* _Data records_:
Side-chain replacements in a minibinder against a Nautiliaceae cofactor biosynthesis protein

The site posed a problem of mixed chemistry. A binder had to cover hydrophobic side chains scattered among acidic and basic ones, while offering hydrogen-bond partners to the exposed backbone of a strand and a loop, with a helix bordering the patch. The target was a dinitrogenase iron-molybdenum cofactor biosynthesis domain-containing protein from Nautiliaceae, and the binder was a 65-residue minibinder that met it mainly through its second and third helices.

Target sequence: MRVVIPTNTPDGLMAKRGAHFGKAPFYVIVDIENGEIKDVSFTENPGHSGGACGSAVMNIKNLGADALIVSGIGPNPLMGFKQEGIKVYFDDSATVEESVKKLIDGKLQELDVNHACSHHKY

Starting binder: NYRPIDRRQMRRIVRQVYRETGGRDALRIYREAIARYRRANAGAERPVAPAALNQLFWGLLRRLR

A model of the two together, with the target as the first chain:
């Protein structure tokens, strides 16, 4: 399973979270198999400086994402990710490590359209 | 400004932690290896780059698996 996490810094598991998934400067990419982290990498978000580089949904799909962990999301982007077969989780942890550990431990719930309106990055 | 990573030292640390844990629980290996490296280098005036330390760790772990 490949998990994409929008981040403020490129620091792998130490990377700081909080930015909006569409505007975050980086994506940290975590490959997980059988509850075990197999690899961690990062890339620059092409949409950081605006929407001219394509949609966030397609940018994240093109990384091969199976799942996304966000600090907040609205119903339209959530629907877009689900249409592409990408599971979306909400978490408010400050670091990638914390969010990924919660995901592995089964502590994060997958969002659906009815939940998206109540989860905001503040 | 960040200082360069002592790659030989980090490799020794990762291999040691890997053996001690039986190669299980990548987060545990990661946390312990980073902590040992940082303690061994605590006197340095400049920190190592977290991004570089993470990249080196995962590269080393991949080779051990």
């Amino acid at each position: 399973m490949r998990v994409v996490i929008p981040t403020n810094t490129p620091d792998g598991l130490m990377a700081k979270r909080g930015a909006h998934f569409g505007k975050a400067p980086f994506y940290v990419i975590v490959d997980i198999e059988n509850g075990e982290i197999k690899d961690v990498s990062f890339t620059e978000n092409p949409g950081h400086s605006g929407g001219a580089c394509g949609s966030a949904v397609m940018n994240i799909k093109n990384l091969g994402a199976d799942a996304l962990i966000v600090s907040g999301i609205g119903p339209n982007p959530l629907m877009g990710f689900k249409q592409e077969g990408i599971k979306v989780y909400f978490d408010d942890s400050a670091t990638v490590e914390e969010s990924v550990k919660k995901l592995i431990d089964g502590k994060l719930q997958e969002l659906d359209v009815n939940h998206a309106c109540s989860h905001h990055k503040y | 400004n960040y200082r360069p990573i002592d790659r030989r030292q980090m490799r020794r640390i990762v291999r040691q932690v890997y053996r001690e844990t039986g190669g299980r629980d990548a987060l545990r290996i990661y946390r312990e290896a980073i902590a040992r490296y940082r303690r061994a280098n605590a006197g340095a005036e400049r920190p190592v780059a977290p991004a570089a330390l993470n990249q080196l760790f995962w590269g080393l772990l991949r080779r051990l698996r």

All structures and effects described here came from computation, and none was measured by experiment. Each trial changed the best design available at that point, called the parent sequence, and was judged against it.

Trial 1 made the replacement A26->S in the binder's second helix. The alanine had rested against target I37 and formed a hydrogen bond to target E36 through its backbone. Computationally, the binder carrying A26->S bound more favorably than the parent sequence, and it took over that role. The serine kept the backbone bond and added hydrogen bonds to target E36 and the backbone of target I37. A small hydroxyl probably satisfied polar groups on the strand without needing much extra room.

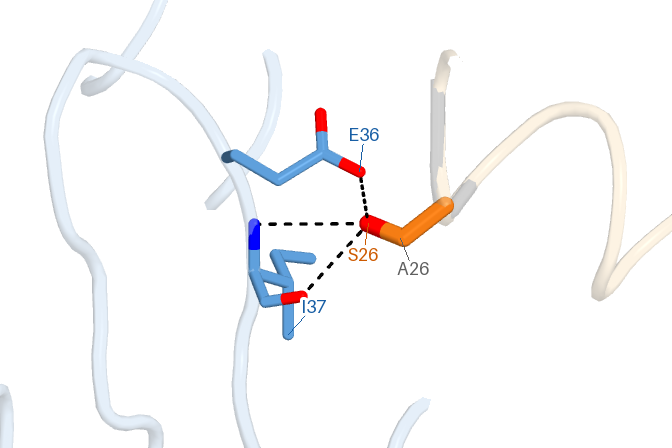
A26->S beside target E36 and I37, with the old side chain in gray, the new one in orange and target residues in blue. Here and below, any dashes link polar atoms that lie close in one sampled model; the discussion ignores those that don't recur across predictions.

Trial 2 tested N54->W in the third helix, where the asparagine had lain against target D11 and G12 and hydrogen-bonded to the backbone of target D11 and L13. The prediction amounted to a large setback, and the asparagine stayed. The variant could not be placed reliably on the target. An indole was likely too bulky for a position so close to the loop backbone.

* _Task goal_: Transcribe the records above from the line holding "A model of the" down to the line holding "structure tokens, strides", inclusive, without adding anything.

* _Your response_:
A model of the two together, with the target as the first chain:
């Protein structure tokens, strides 16, 4: 399973979270198999400086994402990710490590359209 | 400004932690290896780059698996 996490810094598991998934400067990419982290990498978000580089949904799909962990999301982007077969989780942890550990431990719930309106990055 | 990573030292640390844990629980290996490296280098005036330390760790772990 490949998990994409929008981040403020490129620091792998130490990377700081909080930015909006569409505007975050980086994506940290975590490959997980059988509850075990197999690899961690990062890339620059092409949409950081605006929407001219394509949609966030397609940018994240093109990384091969199976799942996304966000600090907040609205119903339209959530629907877009689900249409592409990408599971979306909400978490408010400050670091990638914390969010990924919660995901592995089964502590994060997958969002659906009815939940998206109540989860905001503040 | 960040200082360069002592790659030989980090490799020794990762291999040691890997053996001690039986190669299980990548987060545990990661946390312990980073902590040992940082303690061994605590006197340095400049920190190592977290991004570089993470990249080196995962590269080393991949080779051990």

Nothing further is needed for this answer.